Во избежание дальнейших недоразумений должен вкратце выяснить свое общее отношение к Фрейду, так как именно этот вопрос может оказаться наиболее запутанным при критике нашей платформы. На протяжении 15 лет разбросанные по различным журналам и книгам («Психотерапия» 1912/14 гг., «Психиатрическая газета» 1915/16 г., «Научная медицина» 1919 г., «Очерки культуры революционного времени» и др.) высказывания мои о фрейдизме нигде не систематизированы в единое целое, и этим объясняется, что критика ударяет иногда по отдельному, частному вопросу отношений моих к фрейдизму, так как ей незнакома вся моя позиция в этой области в целом. Сильно повинны в этом и отдельные, не вполне удачные, стилистические построения в моих печатных выступлениях, дающие материал для неправильного понимания той или иной их части.
Фрейдизм как система, как миросозерцание для меня совершенно и полностью неприемлем. Философские его притязания вполне недвусмысленны и глубоко антимарксистски построены: телеологизм, дуализм, первичность психизма, антиреализм, пессимизм, качественное противопоставление подсознания сознанию. Социологические его построения точно так же не выдерживают марксистской критики: выпячивание биологического фактора в общественных явлениях, изоляция личности от исторического процесса, диктатура сексуальности в социальном и в индивидуальном.
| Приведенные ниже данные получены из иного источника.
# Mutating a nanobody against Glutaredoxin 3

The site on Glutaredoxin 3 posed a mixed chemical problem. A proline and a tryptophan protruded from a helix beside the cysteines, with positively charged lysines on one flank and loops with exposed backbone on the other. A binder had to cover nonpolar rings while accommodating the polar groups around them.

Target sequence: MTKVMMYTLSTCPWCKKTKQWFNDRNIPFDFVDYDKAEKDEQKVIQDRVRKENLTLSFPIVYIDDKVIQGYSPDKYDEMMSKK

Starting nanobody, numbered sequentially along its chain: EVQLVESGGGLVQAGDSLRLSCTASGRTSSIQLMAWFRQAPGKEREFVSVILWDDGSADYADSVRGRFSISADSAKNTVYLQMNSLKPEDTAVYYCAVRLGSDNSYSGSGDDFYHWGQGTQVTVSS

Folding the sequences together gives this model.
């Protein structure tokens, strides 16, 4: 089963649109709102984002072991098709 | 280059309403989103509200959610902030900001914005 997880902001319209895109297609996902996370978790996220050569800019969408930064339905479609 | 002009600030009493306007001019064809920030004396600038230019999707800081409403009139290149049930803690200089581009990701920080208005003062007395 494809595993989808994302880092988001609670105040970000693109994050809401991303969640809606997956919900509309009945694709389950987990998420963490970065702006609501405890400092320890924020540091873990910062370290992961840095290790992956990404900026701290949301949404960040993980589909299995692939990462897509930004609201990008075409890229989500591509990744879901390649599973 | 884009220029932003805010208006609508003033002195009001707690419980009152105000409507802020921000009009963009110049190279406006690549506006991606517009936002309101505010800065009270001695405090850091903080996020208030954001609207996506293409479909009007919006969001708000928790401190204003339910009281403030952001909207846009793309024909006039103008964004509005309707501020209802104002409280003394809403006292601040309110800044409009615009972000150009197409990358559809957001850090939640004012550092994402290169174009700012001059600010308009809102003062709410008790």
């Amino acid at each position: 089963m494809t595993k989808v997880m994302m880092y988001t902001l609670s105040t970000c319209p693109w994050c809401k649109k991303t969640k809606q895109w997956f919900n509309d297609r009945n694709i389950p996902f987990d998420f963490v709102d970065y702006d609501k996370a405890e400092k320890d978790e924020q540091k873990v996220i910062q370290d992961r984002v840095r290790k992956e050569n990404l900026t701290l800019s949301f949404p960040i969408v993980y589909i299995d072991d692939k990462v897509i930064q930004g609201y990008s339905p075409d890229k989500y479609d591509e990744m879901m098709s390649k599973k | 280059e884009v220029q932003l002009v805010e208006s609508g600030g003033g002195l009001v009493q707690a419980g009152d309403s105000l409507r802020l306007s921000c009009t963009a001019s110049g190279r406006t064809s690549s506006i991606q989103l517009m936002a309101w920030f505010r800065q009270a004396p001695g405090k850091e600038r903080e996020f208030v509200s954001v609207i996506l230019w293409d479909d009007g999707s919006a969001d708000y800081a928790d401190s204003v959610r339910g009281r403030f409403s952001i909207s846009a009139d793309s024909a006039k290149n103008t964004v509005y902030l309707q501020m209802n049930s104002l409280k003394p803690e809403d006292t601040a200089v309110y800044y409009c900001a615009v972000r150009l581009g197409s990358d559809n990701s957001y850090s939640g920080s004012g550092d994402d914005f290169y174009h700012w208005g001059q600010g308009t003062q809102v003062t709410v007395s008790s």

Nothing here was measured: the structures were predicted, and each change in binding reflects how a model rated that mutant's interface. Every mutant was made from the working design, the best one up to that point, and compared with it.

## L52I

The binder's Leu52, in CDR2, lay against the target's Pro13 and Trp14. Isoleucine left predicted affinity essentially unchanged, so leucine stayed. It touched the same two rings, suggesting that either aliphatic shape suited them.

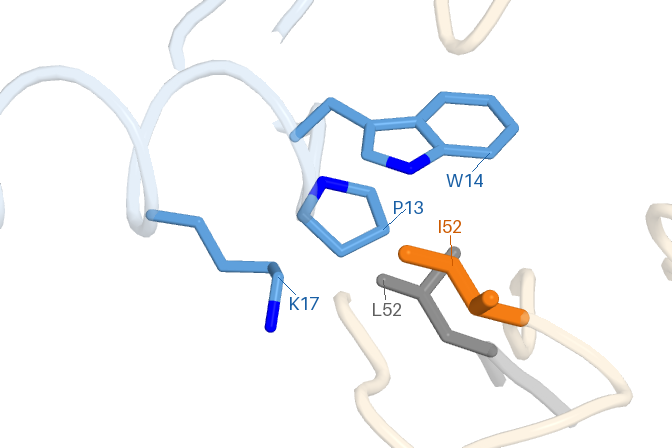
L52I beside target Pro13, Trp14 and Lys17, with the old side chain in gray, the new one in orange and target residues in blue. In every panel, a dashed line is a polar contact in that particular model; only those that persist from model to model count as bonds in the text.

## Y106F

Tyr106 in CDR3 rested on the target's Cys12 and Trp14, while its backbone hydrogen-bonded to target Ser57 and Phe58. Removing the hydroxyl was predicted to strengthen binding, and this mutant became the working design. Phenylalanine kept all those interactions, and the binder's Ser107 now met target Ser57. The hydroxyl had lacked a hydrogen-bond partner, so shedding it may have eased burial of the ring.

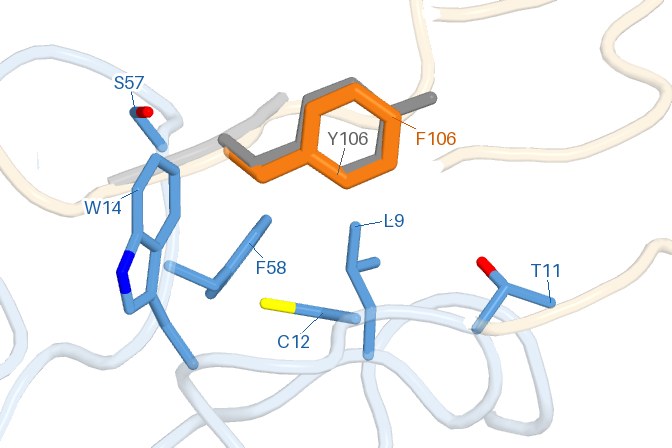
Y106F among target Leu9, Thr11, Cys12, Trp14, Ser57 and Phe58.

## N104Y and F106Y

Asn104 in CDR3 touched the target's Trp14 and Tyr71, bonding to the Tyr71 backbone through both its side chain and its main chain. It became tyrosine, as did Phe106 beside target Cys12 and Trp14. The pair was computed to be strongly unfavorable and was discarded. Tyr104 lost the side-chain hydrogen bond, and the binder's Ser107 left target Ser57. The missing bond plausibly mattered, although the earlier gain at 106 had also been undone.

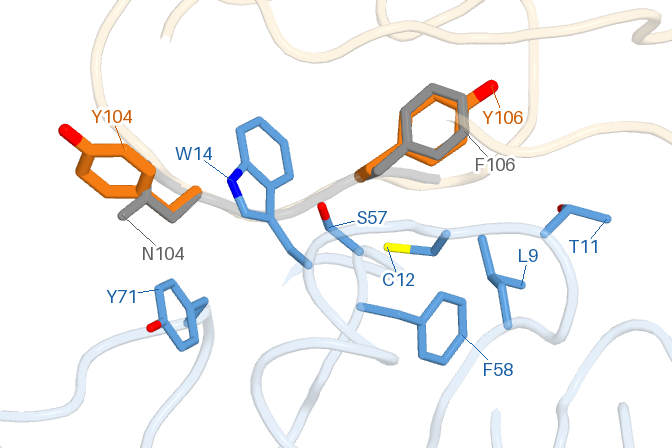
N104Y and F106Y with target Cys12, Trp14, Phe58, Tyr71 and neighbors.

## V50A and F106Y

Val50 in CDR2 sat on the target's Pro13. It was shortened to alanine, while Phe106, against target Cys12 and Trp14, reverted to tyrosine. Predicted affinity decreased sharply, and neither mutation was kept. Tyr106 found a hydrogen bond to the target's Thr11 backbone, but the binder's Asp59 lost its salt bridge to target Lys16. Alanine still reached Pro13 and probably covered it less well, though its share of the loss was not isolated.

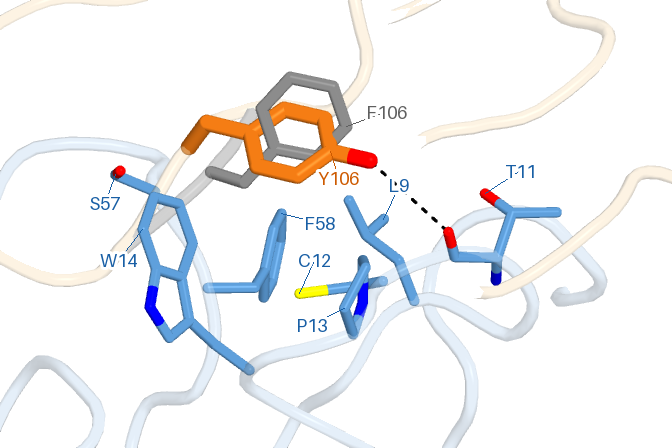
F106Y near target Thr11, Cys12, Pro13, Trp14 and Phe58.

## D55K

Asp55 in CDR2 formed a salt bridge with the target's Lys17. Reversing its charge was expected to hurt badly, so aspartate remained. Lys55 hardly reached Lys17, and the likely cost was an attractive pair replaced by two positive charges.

Даже в области биологической практики, где Фрейд выступает как врач-экспериментатор и клиницист, ряд его положений нуждается в самой суровой критике: человеческий организм, устремленный вспять (биогенетический максимализм); травматический комплекс, как бы изолированный от прочего психофизиологического содержания; избыточная сверхоценка такого искусственного комплекса раздражителей, каковым фактически является «чистый» фрейдовский психоанализ с его методом свободных ассоциаций в первую голову; сверхсексуализм, не оправдываемый ни теоретически, ни педологически, ни клинически; болезнь как количественное изменение нормы и т. д.
Очевидно, отказываясь от всего этого, я никак не могу признать фрейдизм как систему, как миросозерцание, как школу: этим и объясняется, что еще с 1922 г., задолго до широкой дискуссии о фрейдизме, я отказался войти в зарождавшееся тогда российское психоаналитическое (т. е. фактически чисто фрейдистское) общество. Этим объясняется также и то, что я первый в советской литературе потребовал остро критического отношения к «классическому» фрейдизму (см. конец моей статьи о фрейдизме в книге «Очерки культуры революционного времени»; статья эта является конспектом моего доклада в Институте коммунистического воспитания в 1922/23 г.).